Passenger Express 339 enters Bathinda railway station around 9 pm, as if blindfolded by the dark winter night. The sight of it brings a glint to the lifeless eyes of Balwinder Singh (42) waiting on platform number two. He is too weak and turns to his brother who will be his crutches.

There are many like him battling cancer, frail and fragile, waiting to board. But all the commotion and noise is on the other platforms. Here, silence hangs in the air heavily.

By 5 am, after travelling for 326 km, they will reach their destination across the state border: Acharya Tulsi Regional Cancer Treatment and Research Centre in Bikaner, Rajasthan.

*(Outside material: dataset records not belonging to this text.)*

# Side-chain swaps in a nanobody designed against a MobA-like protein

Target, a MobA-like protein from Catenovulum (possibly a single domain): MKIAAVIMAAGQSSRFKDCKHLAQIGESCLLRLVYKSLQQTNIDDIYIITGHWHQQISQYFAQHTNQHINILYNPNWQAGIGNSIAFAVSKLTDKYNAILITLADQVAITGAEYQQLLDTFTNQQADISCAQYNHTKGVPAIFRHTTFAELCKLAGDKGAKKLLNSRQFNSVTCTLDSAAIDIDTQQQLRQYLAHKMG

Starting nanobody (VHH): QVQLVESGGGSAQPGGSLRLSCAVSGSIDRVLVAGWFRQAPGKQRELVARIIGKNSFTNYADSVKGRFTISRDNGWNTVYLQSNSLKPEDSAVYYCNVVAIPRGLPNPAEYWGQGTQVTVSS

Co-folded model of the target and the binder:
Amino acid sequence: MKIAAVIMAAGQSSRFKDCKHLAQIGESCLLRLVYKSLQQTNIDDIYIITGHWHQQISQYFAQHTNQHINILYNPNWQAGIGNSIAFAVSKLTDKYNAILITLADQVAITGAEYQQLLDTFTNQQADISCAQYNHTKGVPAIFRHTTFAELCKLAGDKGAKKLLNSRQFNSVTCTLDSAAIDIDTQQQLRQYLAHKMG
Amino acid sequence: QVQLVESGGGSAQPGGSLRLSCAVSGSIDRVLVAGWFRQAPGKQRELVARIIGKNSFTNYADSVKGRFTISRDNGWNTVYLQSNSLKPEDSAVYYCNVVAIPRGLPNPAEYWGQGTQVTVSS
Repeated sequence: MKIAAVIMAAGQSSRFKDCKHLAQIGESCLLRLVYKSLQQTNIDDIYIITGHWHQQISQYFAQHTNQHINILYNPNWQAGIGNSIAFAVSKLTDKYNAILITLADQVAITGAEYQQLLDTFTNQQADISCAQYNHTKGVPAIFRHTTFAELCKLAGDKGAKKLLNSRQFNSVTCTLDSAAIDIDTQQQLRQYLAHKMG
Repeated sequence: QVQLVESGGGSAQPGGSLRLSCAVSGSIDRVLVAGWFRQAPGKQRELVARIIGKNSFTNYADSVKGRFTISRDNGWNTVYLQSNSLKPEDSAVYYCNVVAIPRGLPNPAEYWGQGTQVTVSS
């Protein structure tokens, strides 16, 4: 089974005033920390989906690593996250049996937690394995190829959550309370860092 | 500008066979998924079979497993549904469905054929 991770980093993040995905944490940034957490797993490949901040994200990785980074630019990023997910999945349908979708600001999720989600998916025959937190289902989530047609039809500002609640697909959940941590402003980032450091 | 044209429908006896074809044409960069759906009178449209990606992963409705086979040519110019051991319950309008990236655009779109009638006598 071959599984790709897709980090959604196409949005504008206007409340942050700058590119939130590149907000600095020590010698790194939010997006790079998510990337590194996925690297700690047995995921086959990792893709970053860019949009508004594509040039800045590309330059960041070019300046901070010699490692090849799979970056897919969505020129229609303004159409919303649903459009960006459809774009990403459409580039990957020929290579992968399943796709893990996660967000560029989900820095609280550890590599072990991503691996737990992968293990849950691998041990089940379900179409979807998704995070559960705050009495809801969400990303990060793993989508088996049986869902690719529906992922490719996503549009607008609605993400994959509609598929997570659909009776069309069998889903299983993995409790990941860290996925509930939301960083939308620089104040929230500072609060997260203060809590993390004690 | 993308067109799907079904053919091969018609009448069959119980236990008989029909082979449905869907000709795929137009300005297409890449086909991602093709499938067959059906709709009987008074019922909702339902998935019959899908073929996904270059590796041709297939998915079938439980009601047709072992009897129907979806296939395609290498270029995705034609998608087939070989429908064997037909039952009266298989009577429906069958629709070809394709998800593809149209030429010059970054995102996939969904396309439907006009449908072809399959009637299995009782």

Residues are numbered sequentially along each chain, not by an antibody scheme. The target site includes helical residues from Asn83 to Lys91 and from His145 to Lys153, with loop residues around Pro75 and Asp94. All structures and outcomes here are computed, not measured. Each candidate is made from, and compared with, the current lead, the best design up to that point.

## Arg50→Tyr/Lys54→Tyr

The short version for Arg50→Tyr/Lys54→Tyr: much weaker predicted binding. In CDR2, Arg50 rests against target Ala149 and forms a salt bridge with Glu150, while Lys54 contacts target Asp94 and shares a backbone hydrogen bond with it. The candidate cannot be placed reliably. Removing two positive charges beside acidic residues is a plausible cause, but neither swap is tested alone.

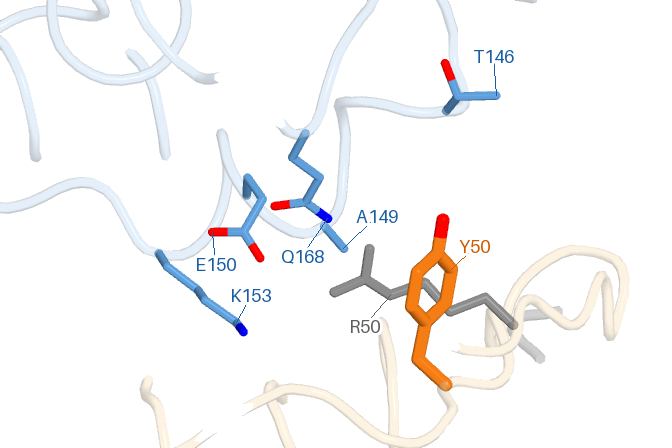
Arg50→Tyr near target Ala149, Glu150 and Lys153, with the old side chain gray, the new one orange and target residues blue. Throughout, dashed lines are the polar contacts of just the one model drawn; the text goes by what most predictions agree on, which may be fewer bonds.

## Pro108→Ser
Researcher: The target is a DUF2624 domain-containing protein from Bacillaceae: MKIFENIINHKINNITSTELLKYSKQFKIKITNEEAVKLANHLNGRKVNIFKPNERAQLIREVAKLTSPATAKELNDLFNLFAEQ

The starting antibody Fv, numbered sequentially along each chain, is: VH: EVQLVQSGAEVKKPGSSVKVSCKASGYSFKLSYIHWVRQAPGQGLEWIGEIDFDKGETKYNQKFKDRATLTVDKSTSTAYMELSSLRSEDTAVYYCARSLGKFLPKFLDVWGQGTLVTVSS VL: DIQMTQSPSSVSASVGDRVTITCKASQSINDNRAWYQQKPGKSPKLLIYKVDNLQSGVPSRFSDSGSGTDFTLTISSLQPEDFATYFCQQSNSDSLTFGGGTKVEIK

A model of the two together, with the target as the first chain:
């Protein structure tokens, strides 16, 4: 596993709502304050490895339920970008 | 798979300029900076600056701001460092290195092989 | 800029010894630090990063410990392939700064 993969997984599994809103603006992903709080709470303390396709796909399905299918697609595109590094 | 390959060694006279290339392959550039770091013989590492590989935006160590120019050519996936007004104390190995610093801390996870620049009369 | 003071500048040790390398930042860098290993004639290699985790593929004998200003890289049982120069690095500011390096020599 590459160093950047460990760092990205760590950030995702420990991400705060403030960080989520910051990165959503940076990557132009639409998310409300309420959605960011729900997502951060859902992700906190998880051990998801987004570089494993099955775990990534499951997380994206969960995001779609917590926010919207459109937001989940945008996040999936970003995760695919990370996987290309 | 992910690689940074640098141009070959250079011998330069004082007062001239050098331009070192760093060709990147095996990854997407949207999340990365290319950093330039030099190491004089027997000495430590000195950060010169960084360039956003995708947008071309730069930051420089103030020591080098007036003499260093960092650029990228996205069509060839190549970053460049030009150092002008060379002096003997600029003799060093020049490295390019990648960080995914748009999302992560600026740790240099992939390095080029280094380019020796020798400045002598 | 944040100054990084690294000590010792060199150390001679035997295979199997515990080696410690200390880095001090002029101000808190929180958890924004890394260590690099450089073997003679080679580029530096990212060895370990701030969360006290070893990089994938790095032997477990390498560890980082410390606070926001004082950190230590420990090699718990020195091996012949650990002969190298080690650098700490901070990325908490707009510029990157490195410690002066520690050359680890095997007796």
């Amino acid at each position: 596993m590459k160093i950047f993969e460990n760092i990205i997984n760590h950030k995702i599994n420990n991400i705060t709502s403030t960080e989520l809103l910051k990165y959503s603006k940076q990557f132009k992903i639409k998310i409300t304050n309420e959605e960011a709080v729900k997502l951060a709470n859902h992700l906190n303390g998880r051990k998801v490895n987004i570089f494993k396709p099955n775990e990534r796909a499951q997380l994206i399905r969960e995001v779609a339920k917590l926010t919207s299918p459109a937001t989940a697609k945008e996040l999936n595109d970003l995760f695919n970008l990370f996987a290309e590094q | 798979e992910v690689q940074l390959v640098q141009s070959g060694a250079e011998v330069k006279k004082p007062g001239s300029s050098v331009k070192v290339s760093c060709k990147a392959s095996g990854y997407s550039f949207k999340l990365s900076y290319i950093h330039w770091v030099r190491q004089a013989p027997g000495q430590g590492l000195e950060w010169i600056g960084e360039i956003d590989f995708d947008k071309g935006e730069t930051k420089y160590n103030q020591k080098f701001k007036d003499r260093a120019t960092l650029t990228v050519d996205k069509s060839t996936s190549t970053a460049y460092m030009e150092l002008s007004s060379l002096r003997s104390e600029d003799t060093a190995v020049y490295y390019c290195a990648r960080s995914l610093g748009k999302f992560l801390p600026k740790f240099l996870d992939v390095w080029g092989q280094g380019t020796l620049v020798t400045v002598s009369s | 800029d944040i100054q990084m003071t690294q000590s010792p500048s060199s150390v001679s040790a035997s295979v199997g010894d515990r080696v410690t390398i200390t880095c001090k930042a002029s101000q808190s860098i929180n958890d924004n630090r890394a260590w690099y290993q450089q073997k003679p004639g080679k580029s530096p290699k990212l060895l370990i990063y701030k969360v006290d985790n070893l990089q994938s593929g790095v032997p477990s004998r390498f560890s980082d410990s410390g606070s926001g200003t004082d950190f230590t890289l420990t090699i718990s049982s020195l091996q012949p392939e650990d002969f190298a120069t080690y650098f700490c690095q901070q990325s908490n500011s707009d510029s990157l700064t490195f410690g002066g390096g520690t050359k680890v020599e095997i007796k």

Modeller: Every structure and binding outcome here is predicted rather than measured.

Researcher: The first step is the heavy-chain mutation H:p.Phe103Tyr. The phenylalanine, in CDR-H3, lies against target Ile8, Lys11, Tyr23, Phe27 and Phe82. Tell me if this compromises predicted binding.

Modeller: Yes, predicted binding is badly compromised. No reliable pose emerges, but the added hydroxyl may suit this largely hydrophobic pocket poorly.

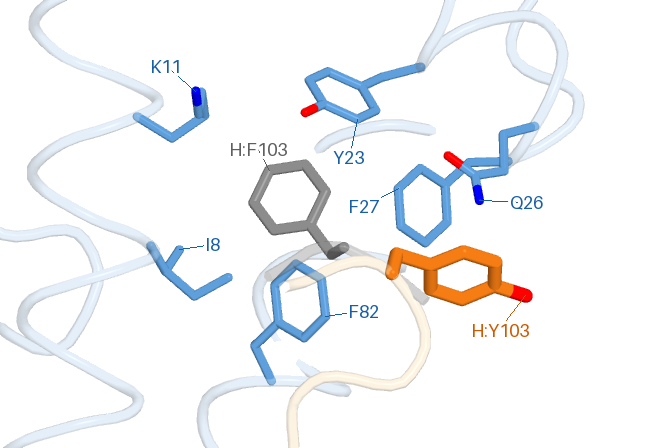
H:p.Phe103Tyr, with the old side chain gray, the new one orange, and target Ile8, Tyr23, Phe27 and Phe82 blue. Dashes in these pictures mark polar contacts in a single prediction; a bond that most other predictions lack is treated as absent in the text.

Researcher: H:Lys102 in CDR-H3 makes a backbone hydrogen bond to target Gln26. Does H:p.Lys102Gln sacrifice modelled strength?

They come all over from Punjab’s Malwa region, which comprises nine of the state’s 20 districts and 60 per cent of the population. It’s an arduous but unavoidable journey — Acharya Tulsi is the closest government cancer hospital that is affordable. “I’ve spent Rs 1 lakh in a private hospital in Bathinda. Couldn’t afford it anymore and went to Bikaner,” says Balwinder Singh who has cancer in the oesophagus. Bathinda is at the heart of Malwa. The poor of the most prosperous state go to another state to save themselves.

Map

As many as 70 patients per day on an average travel on this train from Bathinda that it has come to be known as the ‘cancer express’, and the region as ‘cancer belt’. An epidemiological study done by the Post Graduate Institute of Medical Education and Research (PGIMER), Chandigarh, concluded the incidence of cancer is higher in this area than elsewhere in the state. Cancer death rate was 51 per lakh per year in Talwandi Sabo of Bathinda as compared to 30 in Chamkaur Sahib, outside Malwa.

Those onboard Express 339 are taken hostage by different types of cancers. But doctors advise all of them to switch to clean packaged drinking water. The Green Revolution that started in the mid 1960s has turned Punjab into the breadbasket of India — contributing more than 95 per cent of the food grains that feed deficit areas in other states — but it has also turned the water table into a poisonous aquifer.

Malwa consumes 75 per cent of the pesticides used in Punjab, according to a 2007 State of Environment Report. “It is the excessive usage of fertilisers, pesticides and extensive irrigation that has caused the problems, not the Green Revolution methods,” says Rattan Lal, a soil scientist at Ohio University, USA. Lal studied in Punjab Agricultural University in the early Sixties.

Punjab’s land is so addicted to fertilisers — consumption in the state is at 177 kg per hectare as compared to 90 kg at the national level — and pesticides that even cattle fodder can’t be grown without their application. “Children are more susceptible to the nitrate pollution caused by the fertilisers,” says Reyes Tirado of University of Exter, UK, who published a study on the area in November 2009 for Green Peace.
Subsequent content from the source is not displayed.